In the coming week, we expect mixed trading in the Treasury bills secondary market, with robust system liquidity supporting demand, while elevated supply constrains the scope for further yield compression. Additionally, the DMO is scheduled to conduct an NTB PMA next Wednesday (July 8), with NGN700.00 billion in bills expected to be offered.
Bonds
The FGN bond secondary market traded on a bearish note, with the average yield expanding by 8bps to 17.8%, as offshore demand moderated amid growing focus on the sizeable Q3-26 issuance calendar. Across the benchmark curve, the average yield contracted at the short (-20bps) end due to demand for the MAR-2027 (-112bps) bond, while the mid (+13bps) and long (+14bps) segments expanded, driven by selloffs of the JUL-2034 (+106bps) and JUN-2038 (+170bps) bonds, respectively.
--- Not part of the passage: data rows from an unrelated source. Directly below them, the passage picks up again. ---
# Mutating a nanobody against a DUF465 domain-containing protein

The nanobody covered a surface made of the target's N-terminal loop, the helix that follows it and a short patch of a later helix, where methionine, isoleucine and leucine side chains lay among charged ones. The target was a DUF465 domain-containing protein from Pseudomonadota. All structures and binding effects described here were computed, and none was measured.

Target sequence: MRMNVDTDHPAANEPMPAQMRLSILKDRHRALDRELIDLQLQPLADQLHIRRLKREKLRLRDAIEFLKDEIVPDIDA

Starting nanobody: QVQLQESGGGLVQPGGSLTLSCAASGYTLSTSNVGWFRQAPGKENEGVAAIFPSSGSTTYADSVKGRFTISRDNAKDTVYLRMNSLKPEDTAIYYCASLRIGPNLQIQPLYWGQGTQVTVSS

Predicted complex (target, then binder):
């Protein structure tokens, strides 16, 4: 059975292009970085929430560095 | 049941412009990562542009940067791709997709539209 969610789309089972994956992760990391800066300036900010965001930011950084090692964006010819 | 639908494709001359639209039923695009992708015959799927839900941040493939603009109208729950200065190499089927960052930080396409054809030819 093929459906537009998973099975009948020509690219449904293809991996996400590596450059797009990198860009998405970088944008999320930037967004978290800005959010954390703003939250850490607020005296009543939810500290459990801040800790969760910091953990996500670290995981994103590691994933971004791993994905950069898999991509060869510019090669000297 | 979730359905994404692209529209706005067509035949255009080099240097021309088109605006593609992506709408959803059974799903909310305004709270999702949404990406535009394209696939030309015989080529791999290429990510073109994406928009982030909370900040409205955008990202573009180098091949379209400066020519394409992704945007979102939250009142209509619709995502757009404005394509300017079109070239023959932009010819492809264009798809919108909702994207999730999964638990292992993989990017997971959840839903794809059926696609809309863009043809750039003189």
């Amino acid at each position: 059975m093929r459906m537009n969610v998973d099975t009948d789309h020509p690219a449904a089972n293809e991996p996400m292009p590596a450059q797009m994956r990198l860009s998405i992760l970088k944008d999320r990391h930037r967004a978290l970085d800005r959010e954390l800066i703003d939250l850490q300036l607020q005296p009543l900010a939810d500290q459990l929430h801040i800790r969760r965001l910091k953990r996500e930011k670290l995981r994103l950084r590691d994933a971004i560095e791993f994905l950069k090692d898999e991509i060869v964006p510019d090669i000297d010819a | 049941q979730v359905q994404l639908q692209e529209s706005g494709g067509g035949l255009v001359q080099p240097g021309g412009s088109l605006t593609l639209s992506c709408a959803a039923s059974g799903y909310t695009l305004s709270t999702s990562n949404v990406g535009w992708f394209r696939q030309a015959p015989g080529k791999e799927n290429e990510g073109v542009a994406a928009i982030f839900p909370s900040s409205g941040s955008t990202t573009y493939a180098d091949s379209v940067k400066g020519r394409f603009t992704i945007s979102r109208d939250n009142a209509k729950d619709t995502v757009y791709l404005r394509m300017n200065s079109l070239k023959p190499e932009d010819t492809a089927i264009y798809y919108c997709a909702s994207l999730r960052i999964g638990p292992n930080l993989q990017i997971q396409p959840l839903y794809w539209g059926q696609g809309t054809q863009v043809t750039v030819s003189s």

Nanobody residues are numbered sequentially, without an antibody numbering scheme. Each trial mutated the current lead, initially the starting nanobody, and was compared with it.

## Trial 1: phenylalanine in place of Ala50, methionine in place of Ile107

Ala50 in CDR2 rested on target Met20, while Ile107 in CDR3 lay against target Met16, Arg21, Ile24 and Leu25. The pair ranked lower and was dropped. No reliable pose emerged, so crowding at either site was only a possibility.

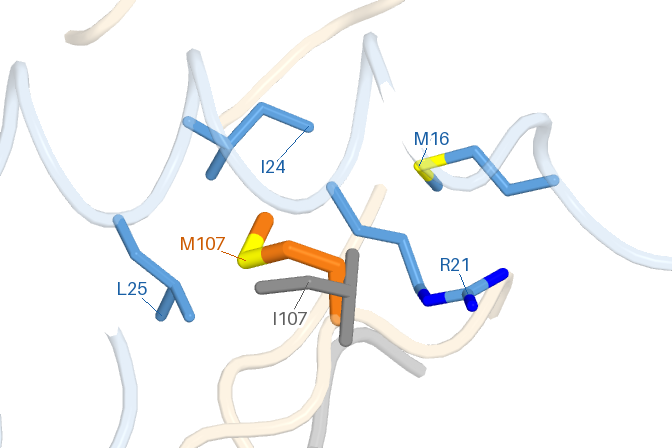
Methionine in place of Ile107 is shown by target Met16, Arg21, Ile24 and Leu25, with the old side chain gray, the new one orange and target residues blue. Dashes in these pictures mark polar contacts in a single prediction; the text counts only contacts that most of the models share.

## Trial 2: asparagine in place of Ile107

Over the medium term, we expect yields to remain elevated driven by the government’s elevated borrowing programme and continued risk off sentiment, especially from offshore investors.
Foreign Exchange
The naira appreciated 0.8% w/w to NGN1,373.00/USD, supported by increased offshore supply, with the CBN supplementing market liquidity through a USD170.00 million intervention sale. Meanwhile, gross external reserves increased by USD170.00 million to USD51.46 billion (30 June 2026), marking its eighth consecutive week of growth. In the forwards market, the naira rates appreciated across the 1-month (+0.5% to NGN1,393.36/USD), 3-month (+0.4% to NGN1,432.16/USD) and 6-month (+0.2% to NGN1,488.67/USD) contracts, while it depreciated for the 1-year (-0.2% to NGN1,601.20/USD) contract.
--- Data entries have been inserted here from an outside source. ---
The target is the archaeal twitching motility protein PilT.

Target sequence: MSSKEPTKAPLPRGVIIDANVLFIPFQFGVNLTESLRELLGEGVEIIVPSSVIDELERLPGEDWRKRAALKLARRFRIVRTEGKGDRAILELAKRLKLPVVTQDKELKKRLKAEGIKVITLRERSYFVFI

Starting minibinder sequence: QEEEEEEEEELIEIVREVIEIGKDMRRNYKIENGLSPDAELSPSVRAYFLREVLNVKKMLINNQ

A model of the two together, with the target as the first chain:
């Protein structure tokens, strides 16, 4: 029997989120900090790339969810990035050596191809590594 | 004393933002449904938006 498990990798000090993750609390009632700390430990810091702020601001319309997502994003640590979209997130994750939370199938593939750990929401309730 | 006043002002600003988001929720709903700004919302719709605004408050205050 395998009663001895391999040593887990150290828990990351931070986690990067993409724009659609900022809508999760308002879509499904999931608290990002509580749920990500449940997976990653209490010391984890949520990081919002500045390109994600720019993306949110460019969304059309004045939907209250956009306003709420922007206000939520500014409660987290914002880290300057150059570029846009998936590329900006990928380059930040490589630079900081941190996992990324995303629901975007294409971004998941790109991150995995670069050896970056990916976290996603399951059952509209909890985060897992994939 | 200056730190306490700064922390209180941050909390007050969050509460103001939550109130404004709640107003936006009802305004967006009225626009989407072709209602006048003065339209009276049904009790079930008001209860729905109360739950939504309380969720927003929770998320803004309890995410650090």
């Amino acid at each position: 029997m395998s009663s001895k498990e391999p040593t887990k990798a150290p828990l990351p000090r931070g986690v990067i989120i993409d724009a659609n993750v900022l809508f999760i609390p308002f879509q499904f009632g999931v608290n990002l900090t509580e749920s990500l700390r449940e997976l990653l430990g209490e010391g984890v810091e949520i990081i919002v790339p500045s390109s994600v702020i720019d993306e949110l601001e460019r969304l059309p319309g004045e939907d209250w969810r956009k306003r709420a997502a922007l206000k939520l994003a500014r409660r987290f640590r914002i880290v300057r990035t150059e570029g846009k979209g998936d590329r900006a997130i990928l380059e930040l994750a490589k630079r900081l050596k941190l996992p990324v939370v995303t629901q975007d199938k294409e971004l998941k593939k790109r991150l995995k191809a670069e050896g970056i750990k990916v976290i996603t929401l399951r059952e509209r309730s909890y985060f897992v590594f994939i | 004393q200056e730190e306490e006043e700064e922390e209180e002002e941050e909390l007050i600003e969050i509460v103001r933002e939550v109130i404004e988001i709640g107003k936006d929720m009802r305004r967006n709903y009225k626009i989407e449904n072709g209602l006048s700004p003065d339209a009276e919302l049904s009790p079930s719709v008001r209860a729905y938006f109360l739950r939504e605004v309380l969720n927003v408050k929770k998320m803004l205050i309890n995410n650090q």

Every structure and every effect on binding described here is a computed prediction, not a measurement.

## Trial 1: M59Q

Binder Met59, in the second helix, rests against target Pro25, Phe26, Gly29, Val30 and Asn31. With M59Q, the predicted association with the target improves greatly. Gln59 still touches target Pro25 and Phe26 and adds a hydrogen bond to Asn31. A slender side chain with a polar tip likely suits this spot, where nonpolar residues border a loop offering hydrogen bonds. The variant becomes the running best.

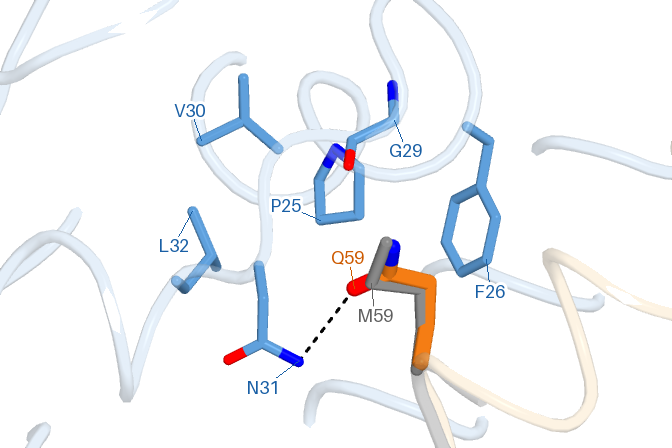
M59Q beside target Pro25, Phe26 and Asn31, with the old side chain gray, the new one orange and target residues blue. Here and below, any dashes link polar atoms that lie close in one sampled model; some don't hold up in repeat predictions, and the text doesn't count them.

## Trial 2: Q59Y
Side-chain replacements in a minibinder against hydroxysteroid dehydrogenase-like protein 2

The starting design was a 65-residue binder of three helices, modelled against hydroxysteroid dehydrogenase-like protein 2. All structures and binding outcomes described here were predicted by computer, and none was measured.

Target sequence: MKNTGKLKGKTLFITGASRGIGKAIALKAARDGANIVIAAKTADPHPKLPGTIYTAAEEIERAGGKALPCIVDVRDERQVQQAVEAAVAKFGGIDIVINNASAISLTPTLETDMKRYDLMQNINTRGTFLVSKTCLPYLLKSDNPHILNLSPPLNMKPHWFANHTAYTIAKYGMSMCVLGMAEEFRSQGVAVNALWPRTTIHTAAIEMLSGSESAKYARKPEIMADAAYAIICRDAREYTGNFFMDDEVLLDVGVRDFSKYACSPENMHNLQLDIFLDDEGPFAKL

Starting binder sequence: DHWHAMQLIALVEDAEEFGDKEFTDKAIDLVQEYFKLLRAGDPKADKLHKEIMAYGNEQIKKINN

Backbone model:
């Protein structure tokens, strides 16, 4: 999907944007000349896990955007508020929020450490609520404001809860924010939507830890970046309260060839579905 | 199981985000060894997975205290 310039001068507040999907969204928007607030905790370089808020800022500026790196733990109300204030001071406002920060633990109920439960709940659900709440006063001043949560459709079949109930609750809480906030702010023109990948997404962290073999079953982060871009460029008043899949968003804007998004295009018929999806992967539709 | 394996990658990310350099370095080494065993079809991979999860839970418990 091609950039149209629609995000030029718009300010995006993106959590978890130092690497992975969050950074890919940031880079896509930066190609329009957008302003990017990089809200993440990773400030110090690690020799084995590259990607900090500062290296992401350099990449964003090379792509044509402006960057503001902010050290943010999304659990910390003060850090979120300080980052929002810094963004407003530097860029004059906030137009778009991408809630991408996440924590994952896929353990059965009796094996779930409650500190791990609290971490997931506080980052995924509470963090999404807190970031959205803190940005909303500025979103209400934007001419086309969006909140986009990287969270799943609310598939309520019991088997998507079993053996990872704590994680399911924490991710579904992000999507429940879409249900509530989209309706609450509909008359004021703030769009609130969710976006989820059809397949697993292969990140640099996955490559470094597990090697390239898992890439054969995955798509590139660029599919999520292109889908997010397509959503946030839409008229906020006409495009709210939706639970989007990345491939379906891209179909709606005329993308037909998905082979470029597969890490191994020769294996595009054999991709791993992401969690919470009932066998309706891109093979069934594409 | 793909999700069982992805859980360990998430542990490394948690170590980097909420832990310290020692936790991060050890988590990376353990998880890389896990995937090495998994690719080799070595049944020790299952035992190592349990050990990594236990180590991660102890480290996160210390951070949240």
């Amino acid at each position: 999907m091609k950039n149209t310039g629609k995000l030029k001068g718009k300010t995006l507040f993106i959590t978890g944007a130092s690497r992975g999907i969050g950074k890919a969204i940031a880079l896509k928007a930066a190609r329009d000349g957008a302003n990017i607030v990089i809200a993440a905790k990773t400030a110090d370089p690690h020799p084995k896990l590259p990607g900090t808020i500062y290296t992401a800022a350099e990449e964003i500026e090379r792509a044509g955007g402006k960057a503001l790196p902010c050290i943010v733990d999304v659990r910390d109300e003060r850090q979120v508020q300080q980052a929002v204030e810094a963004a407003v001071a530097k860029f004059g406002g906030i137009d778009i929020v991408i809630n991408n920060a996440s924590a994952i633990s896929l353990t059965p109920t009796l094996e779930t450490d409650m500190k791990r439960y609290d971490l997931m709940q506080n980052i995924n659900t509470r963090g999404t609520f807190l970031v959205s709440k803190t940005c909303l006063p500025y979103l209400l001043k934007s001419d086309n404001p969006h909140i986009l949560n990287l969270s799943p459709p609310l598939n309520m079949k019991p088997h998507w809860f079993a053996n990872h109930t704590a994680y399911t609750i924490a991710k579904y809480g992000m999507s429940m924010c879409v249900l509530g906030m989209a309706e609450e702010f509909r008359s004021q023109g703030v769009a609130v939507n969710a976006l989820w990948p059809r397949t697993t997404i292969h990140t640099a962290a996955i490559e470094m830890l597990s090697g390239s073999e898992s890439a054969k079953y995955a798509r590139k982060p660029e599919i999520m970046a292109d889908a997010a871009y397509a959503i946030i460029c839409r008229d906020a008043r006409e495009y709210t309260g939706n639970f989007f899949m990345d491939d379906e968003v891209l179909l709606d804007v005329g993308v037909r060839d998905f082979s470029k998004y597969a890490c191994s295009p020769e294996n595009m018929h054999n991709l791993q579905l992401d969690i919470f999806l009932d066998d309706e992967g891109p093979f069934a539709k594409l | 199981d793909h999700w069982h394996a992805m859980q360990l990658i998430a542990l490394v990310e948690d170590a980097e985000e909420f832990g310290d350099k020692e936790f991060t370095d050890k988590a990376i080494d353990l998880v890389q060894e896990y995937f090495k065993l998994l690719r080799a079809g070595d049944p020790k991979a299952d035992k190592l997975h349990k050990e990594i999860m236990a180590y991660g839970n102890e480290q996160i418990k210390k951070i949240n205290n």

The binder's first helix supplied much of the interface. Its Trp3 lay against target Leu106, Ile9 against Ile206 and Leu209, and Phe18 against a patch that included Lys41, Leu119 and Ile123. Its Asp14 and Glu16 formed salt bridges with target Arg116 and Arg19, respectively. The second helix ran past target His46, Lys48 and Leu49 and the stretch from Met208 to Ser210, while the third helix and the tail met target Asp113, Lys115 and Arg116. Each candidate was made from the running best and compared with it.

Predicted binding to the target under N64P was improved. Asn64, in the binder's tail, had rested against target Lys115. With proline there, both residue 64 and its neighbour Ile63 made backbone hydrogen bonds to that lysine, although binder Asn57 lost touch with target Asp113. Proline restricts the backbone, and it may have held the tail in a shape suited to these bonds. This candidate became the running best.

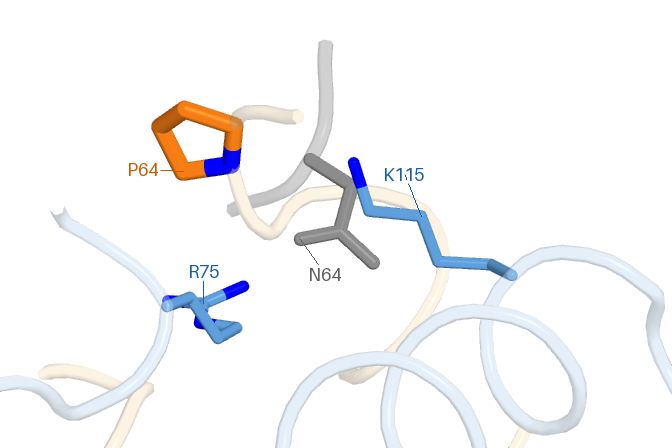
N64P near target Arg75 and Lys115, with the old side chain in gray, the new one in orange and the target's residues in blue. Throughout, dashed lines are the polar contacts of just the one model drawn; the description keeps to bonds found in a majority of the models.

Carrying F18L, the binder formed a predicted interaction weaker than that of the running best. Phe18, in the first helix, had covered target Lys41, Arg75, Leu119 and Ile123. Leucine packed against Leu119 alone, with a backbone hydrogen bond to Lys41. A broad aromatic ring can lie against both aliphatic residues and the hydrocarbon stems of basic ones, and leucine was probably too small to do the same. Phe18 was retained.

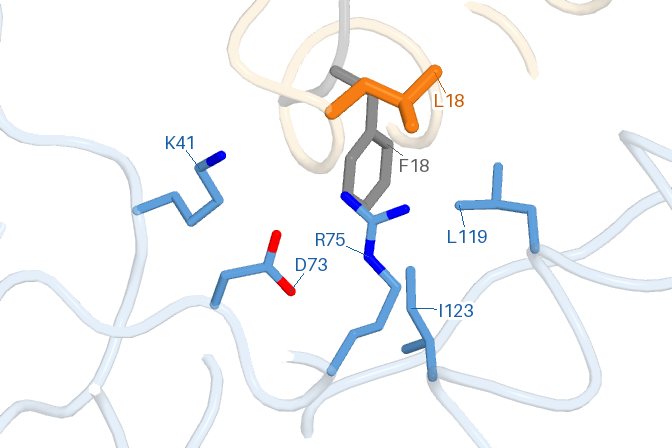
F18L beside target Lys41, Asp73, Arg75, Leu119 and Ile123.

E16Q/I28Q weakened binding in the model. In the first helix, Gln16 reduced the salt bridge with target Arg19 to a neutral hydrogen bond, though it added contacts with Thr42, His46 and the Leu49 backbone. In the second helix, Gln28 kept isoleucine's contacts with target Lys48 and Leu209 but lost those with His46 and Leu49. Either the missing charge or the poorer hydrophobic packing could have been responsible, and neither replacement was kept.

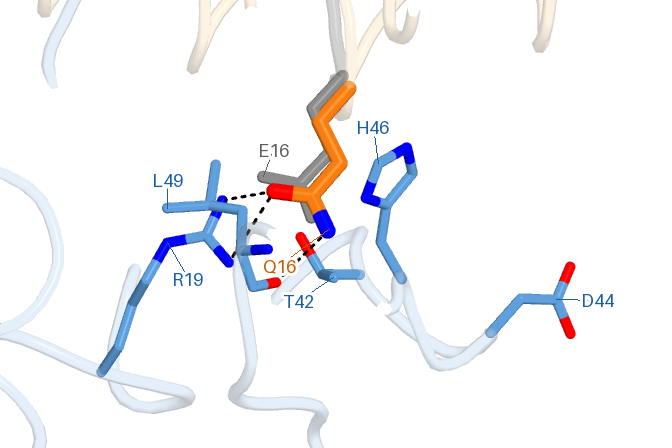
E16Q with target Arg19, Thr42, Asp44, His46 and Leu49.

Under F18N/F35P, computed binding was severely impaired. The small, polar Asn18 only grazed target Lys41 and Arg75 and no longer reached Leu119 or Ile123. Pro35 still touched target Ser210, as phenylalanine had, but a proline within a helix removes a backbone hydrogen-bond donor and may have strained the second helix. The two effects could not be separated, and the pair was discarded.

We expect the naira to remain broadly stable in the near term, underpinned by resilient portfolio inflows, strong market confidence, and an improved current account surplus. However, if the US-Iran ceasefire breaks down and triggers portfolio outflows, we expect the CBN to deploy measured FX interventions to contain excessive exchange rate volatility.